The Social Dilemma(Documentary, Netflix)

Directed by Jeff Orlowski

Rating: ***

Here is the thing. We are now officially a civilization of zombies, staring 24×7 at out phone-screens waiting for the next ping, posting ridiculously vain self-serving pictures which no one is interested in, unless you are Kim Kadarshian or Kangana Ranaut.

But the social-media organizations would have you believe that you are the centre of the universe, at least YOUR universe. It’s a frightening delusion created to generate revenues worth billions. While Google, Facebook etc laugh all the way to the bank we sit staring at the screen with glazed eyes.

This sobering Netflix documentary features some of the social media’s most distinguished renegades, men with a voice and consciences like Tristan Harris and Aza Raskin who joined the big social-media controllers and then, on realizing that civilization was being manipulated into believing that the iPhone governs its destiny, decided to try and bring an element of conscientiousness into the business of social media.

It is big business and more addictive than cocaine. The warning that this highly thought-provoking documentary sends off with unassailable rectitude is to back off from your phone addiction before it consumes you completely.

While the ethical voices try to make some sense of the manipulative madness of the social network, there is also a parallel fictional story in the documentary of a teenager getting progressively sucked into his phone screen while his family tries to warn him.

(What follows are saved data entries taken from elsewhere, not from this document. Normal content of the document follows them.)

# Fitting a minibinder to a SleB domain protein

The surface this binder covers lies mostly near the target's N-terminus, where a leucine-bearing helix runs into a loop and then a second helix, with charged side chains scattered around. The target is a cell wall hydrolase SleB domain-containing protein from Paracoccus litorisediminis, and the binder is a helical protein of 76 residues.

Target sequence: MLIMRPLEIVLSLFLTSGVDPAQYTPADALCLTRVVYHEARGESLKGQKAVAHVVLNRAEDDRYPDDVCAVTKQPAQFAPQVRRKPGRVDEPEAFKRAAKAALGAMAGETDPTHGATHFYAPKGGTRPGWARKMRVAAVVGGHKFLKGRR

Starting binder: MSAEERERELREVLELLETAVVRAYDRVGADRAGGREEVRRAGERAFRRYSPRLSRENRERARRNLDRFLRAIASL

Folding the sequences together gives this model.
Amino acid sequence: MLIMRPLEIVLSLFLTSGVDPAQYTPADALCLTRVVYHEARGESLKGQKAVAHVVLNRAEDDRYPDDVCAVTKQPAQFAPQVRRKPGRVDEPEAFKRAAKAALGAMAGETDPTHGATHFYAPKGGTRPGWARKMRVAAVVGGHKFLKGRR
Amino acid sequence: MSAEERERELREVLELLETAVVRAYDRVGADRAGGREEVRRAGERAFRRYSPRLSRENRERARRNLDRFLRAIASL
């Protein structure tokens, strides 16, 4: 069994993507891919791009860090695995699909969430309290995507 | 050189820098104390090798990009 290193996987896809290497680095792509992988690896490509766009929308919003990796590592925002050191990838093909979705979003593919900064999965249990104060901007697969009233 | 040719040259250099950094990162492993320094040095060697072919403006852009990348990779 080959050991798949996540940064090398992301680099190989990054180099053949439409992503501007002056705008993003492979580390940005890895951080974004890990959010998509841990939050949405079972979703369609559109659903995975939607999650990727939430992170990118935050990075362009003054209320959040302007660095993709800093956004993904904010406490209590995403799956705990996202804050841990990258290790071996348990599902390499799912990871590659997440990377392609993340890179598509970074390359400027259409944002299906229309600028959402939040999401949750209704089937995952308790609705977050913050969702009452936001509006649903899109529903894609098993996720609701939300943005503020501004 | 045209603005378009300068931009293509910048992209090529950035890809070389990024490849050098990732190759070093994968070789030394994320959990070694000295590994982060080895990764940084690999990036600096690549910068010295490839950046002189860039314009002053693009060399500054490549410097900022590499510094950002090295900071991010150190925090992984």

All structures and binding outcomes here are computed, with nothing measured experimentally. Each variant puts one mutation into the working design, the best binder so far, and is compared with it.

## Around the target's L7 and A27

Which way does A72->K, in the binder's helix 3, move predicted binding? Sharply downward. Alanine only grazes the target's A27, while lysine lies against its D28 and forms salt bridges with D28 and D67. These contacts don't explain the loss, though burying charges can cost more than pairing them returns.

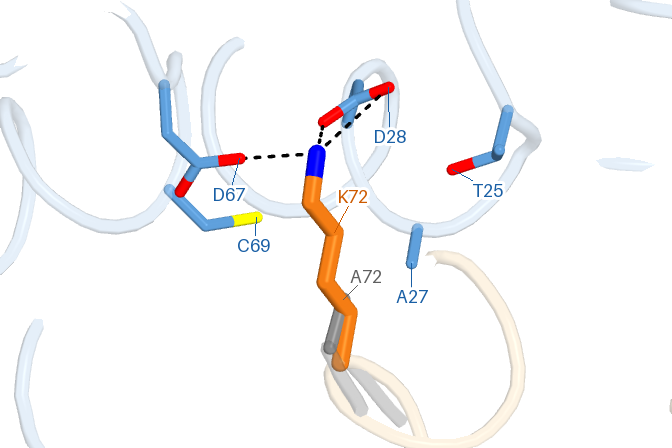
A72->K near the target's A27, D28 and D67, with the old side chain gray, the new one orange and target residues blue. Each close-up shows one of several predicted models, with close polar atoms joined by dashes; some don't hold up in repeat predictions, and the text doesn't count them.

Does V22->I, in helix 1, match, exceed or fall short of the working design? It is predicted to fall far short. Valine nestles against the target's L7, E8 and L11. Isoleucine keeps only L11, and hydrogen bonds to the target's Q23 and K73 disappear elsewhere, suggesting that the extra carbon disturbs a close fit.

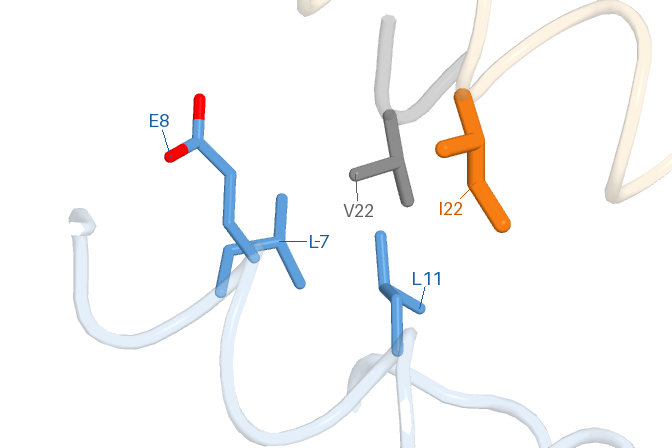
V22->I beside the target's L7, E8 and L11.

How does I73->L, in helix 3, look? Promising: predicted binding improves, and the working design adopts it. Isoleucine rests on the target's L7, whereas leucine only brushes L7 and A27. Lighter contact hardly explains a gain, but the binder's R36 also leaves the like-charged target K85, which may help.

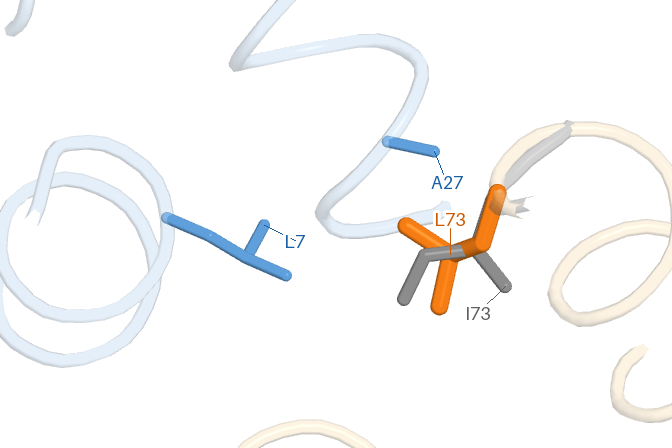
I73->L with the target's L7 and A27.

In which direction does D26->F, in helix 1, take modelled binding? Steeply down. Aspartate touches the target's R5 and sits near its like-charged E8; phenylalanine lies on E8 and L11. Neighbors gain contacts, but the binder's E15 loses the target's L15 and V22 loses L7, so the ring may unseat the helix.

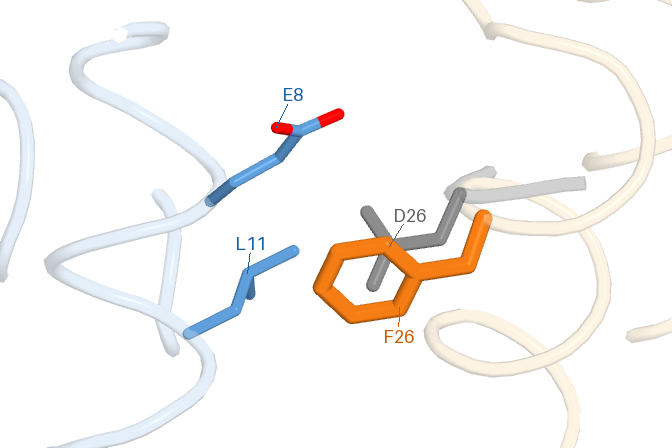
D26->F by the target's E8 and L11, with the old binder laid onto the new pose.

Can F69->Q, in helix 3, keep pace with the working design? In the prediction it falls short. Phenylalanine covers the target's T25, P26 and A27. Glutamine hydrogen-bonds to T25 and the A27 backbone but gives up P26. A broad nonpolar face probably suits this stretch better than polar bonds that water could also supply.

Somehow the horror of it is not captured so well in this fictional subplot in a story that needed no furtive flight into fancy.

I am not very sure anyone would stop tweeting his or her two-bit on the government, or stop posting pictures of baking and faking on Instagram after watching The Social Dilemma. I doubt the gyan shared by the intellectuals and internet gurus will dissuade anyone from being a phone slave.

But the one thing that you won’t be able to ignore after watching this documentary is your dithering self-confidence. The phone is taking all the decisions on your behalf. Are you sure you want to continue your helpless dependency on it? Why don’t you ask your phone what it thinks on this?